A foil heater designed for rivulet flows enables reproducible liquid film development inside the flow channel. The spreading of the liquid film is influenced by the foil temperature, the mean gas velocity and the volumetric flow of the liquid. Increasing foil temperatures and higher mean gas flows lead to decreasing film width. High mean gas velocities result also in increased waviness of the liquid film. A quasi-steady state has been found, in which the mass flows of evaporating liquid, liquid supply and the polymerizing mass of high boiling compounds are balanced. The adhesion of polymerized high boiling compounds is mainly observed near the quasi-steady contact line and for the case of a receding contact line. The strongest deposit formation occurs on a periodically wetted foil heater. A less strong deposit formation is observed for the case of a quasisteady contact line. Porous deposit layers get preferably wetted. A dryout takes longer on deposit layers than on clean foil. This circumstance promotes further formation of deposits on already deposit-covered surfaces.
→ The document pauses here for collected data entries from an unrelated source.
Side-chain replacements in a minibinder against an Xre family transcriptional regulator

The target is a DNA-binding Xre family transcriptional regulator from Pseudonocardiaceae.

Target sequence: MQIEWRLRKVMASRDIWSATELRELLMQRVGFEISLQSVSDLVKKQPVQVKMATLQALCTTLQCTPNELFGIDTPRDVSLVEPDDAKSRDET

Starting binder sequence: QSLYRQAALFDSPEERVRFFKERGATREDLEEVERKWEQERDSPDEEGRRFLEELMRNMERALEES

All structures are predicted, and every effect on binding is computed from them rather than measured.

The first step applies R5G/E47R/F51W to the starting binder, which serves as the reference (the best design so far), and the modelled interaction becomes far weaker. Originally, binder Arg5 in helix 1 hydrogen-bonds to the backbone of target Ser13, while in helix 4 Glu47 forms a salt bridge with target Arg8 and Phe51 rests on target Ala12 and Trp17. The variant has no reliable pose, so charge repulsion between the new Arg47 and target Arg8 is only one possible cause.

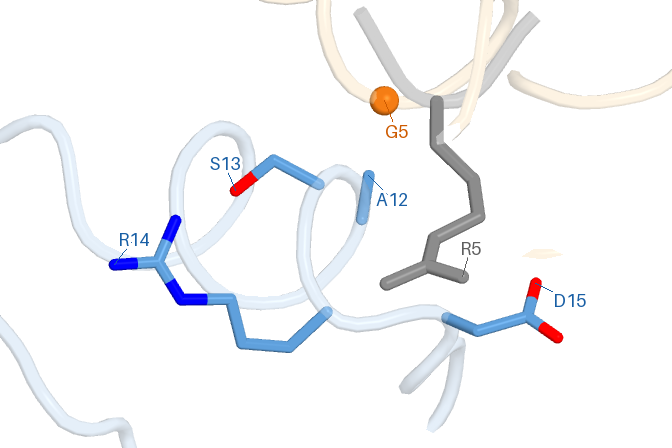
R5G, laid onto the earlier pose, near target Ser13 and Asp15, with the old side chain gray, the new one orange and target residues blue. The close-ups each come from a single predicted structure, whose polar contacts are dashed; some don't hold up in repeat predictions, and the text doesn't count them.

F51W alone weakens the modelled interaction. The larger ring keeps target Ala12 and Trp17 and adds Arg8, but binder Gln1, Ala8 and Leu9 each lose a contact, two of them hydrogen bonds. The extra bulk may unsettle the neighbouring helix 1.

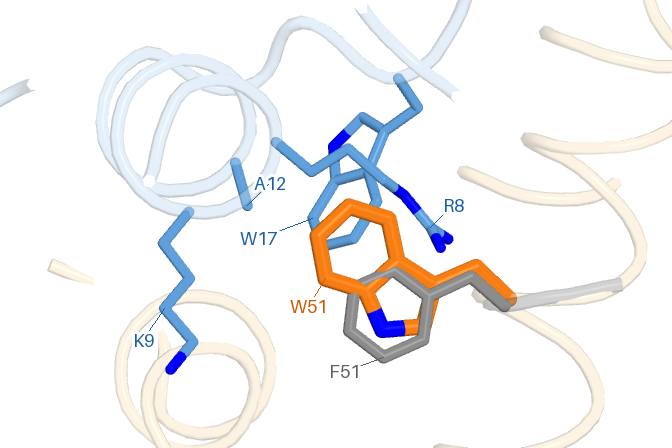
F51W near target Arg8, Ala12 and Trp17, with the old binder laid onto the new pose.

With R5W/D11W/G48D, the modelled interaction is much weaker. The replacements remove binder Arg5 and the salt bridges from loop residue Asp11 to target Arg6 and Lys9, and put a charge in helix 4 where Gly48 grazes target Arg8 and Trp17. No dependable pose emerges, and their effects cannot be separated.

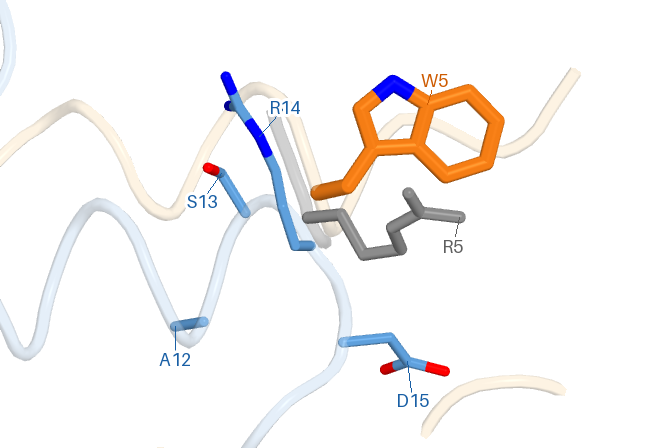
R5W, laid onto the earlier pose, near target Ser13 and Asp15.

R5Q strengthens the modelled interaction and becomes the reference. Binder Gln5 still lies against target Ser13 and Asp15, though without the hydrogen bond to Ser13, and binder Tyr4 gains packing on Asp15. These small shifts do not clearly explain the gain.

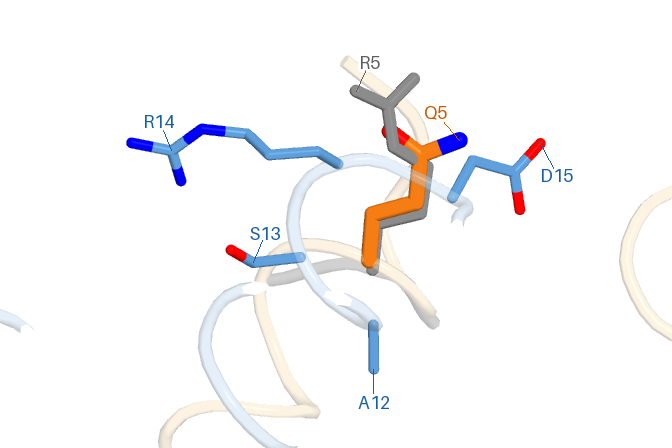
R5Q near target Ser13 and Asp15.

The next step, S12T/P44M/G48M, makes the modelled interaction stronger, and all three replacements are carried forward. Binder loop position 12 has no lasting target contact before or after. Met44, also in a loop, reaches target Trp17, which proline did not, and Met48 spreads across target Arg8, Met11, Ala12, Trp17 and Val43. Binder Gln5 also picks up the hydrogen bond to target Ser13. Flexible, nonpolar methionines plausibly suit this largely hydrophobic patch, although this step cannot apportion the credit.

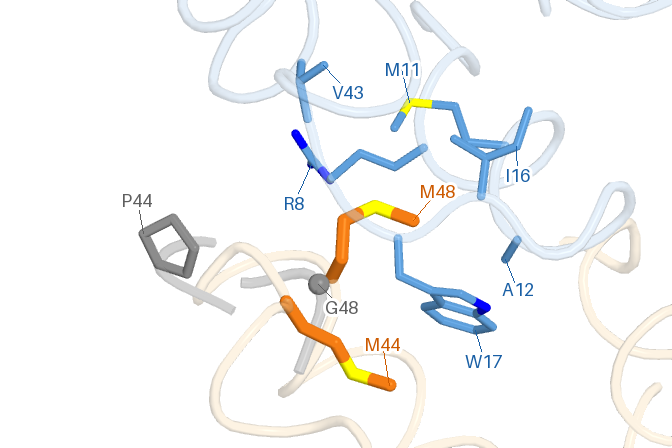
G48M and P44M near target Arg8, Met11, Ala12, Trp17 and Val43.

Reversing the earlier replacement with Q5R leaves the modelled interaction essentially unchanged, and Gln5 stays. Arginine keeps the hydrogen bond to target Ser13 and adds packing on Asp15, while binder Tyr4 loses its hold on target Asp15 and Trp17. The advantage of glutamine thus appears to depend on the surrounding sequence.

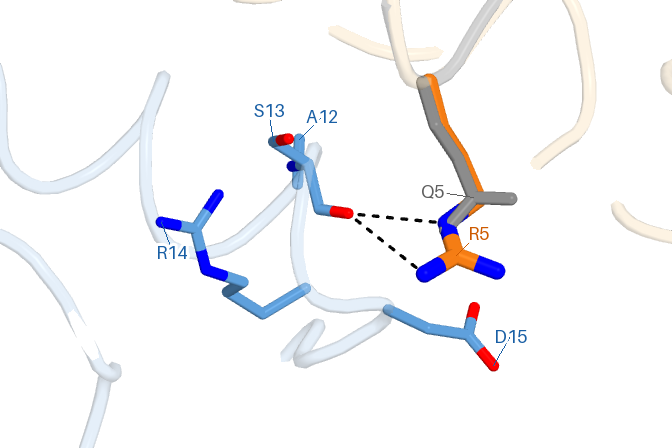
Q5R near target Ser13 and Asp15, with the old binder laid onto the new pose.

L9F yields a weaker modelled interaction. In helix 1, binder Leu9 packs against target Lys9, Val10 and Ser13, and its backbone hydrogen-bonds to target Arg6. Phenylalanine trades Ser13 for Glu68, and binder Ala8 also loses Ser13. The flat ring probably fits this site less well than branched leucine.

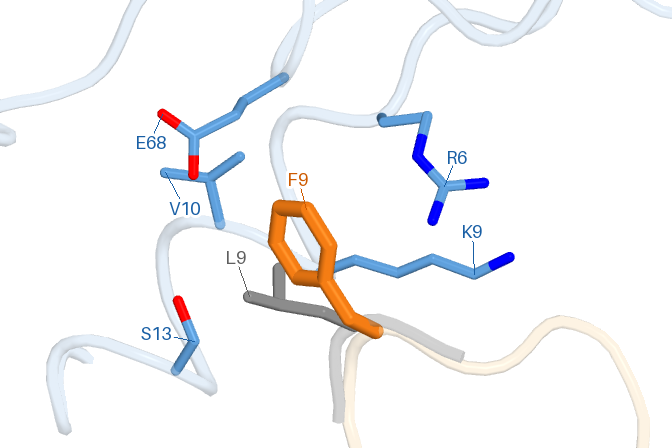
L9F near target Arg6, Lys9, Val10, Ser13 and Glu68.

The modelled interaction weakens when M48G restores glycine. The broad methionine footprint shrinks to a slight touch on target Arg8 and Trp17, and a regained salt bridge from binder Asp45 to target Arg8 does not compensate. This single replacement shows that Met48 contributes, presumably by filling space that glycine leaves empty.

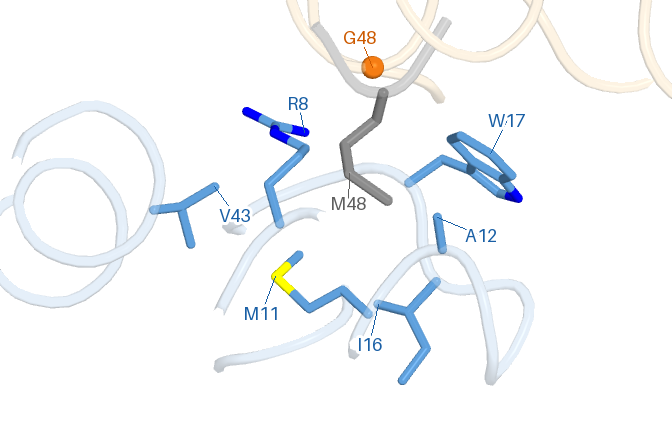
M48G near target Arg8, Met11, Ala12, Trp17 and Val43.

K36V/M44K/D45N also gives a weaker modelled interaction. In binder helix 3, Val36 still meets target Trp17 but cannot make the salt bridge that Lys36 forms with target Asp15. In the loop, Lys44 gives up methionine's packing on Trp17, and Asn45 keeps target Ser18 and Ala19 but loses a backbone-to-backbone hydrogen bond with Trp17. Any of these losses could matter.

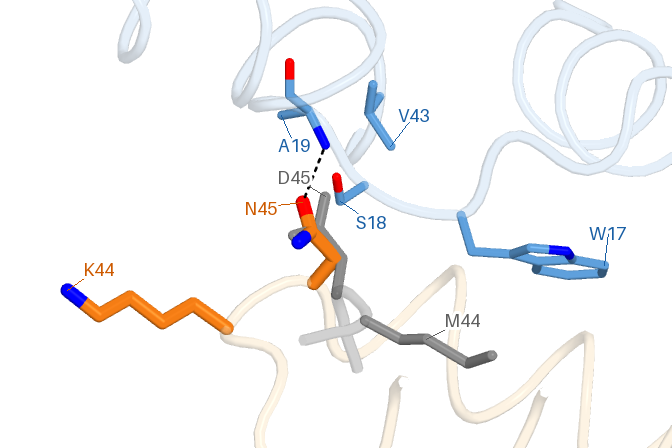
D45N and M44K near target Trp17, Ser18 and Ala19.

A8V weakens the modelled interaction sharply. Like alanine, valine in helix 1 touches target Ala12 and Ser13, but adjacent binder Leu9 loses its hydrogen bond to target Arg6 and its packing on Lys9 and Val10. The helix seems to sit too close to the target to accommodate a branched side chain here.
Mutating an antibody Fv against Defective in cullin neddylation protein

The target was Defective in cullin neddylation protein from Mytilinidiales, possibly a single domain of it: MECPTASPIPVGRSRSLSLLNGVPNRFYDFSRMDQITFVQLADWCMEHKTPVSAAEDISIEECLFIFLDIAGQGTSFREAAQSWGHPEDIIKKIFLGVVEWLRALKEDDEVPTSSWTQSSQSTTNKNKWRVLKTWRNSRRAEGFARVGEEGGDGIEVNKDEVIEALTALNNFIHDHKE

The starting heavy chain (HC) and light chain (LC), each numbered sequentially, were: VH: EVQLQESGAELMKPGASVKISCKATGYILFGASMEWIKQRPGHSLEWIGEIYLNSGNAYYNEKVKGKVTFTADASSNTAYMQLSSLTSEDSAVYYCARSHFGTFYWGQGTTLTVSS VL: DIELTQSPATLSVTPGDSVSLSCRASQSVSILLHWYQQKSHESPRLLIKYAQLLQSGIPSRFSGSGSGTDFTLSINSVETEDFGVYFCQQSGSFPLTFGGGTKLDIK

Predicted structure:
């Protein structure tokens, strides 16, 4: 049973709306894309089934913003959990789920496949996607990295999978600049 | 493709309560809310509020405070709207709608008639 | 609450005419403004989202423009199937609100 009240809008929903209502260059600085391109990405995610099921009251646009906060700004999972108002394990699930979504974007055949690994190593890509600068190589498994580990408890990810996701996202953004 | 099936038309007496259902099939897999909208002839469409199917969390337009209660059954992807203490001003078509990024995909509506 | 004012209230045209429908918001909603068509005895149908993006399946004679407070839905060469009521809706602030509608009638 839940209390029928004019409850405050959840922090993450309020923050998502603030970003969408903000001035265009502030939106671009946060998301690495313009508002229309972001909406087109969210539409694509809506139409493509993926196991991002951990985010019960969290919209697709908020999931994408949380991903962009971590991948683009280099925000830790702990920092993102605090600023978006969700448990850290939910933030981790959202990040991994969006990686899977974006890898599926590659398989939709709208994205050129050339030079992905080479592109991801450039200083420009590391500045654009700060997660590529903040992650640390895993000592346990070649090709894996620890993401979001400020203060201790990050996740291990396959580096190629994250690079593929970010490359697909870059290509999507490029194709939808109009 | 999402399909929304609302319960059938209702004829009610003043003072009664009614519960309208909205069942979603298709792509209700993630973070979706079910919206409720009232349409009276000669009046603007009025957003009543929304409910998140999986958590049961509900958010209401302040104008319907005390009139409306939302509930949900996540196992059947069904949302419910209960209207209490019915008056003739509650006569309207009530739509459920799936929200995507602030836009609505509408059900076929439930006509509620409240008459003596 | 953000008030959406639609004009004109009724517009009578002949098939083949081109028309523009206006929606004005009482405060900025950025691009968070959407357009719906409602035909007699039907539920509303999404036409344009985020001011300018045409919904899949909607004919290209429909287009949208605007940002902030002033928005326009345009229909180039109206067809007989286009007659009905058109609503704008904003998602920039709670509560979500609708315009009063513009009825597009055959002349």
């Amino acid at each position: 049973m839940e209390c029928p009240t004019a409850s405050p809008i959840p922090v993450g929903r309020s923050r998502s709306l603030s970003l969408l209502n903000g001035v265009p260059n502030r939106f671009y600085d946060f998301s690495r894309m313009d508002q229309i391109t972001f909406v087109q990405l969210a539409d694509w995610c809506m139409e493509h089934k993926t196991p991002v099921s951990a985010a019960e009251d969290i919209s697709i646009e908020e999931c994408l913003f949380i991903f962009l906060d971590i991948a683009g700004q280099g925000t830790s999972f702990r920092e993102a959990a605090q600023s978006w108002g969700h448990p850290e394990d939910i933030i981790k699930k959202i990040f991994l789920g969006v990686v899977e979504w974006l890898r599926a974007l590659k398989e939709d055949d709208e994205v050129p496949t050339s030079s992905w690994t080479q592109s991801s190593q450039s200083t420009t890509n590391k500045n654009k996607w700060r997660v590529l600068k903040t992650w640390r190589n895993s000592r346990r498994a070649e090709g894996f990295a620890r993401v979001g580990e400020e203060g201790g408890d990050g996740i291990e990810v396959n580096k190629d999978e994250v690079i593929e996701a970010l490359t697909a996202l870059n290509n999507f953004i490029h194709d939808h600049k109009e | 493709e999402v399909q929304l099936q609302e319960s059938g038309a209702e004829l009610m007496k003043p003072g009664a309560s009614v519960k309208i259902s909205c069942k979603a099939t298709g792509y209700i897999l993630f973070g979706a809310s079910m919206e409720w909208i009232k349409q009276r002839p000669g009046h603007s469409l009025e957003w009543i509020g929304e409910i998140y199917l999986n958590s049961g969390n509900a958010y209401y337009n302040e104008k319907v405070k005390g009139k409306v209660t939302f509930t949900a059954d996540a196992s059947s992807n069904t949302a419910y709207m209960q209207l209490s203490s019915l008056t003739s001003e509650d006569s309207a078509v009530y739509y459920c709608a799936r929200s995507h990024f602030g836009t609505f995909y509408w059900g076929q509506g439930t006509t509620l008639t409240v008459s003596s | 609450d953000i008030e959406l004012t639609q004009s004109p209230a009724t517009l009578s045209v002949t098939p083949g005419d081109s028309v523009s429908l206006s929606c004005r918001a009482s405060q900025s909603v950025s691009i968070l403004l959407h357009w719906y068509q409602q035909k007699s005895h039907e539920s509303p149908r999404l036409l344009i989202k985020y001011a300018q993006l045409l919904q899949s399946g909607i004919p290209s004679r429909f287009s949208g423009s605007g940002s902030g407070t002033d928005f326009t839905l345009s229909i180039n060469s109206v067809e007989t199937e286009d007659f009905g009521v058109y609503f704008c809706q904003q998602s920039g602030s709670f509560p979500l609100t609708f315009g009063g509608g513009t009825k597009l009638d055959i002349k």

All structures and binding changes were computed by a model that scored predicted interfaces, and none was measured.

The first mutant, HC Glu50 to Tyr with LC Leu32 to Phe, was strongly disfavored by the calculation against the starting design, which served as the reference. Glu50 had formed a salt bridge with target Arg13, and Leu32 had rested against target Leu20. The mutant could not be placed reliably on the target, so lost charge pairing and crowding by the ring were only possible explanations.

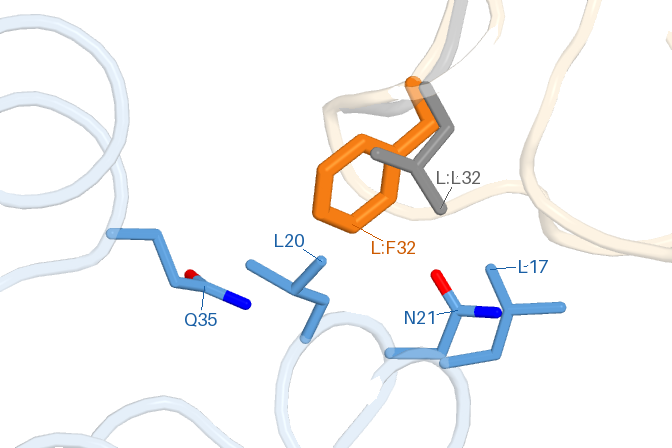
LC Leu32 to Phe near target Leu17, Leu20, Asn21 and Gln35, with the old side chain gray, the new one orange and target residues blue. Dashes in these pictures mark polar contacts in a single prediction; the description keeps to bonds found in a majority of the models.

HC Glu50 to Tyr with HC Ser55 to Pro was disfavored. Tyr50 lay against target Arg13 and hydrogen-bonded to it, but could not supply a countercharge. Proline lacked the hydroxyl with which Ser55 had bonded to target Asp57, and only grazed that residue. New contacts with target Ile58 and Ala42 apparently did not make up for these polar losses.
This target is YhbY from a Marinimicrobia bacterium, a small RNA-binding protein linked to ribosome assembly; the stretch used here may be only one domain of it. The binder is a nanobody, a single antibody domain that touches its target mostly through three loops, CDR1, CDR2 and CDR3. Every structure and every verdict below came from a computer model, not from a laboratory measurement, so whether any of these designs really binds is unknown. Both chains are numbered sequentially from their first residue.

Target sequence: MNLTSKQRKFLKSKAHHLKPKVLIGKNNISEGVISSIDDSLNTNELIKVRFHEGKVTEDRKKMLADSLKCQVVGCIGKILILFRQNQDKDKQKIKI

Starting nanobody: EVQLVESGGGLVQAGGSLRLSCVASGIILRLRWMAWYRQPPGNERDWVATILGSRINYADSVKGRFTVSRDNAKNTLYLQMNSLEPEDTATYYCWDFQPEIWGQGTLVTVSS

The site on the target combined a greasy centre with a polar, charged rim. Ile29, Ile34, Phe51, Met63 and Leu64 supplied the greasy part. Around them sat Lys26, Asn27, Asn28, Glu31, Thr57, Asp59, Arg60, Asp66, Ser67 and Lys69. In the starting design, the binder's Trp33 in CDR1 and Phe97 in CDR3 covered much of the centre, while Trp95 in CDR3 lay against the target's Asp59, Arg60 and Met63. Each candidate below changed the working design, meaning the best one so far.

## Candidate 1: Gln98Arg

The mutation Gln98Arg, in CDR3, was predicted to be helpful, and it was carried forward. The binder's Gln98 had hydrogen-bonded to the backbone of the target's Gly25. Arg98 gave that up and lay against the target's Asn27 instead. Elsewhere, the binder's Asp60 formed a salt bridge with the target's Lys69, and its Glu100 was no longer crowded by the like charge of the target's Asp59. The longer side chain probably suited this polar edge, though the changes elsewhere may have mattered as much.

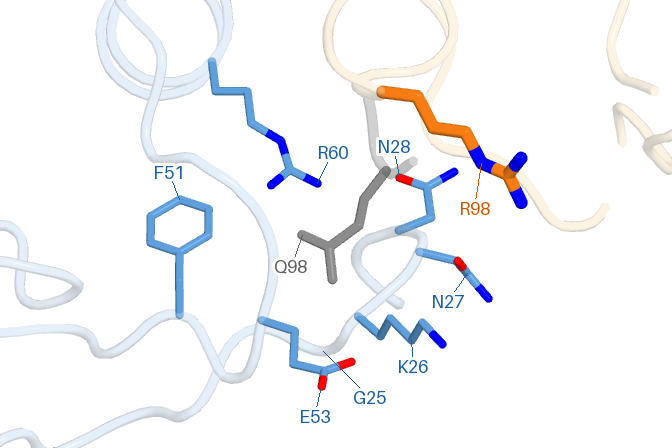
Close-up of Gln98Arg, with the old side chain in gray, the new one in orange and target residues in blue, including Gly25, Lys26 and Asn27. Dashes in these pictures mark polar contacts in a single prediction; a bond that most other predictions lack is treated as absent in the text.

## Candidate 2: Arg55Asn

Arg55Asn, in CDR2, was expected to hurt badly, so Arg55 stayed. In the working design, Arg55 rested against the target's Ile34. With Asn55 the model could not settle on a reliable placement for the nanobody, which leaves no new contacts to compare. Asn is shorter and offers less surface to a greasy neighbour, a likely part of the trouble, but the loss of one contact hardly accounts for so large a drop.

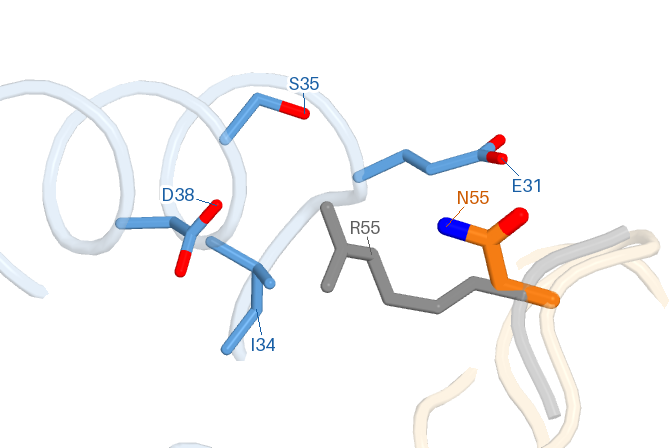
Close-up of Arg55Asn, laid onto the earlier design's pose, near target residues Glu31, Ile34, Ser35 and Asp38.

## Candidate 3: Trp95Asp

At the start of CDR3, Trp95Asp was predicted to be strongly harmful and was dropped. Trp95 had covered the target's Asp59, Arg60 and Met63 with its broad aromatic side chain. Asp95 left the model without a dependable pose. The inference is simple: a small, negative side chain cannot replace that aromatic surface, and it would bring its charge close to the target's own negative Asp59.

With the designed experimental test rigs, deposit formation processes have been investigated under controllable conditions. Under clean wall conditions, methylnaphthalene and o-xylene drops evaporate in constant contact angle mode. On deposit-covered surfaces, break-ups and local pinning of the liquid Phase change evaporation mode to either constant contact radius or mixed modes. This work emphasises, that the knowledge of the local wetting state and wall temperature is crucial for predicting fuel-based deposit formation. The initial wetting of walls and withthat wall Surface and material characteristics determine the later deposit formation.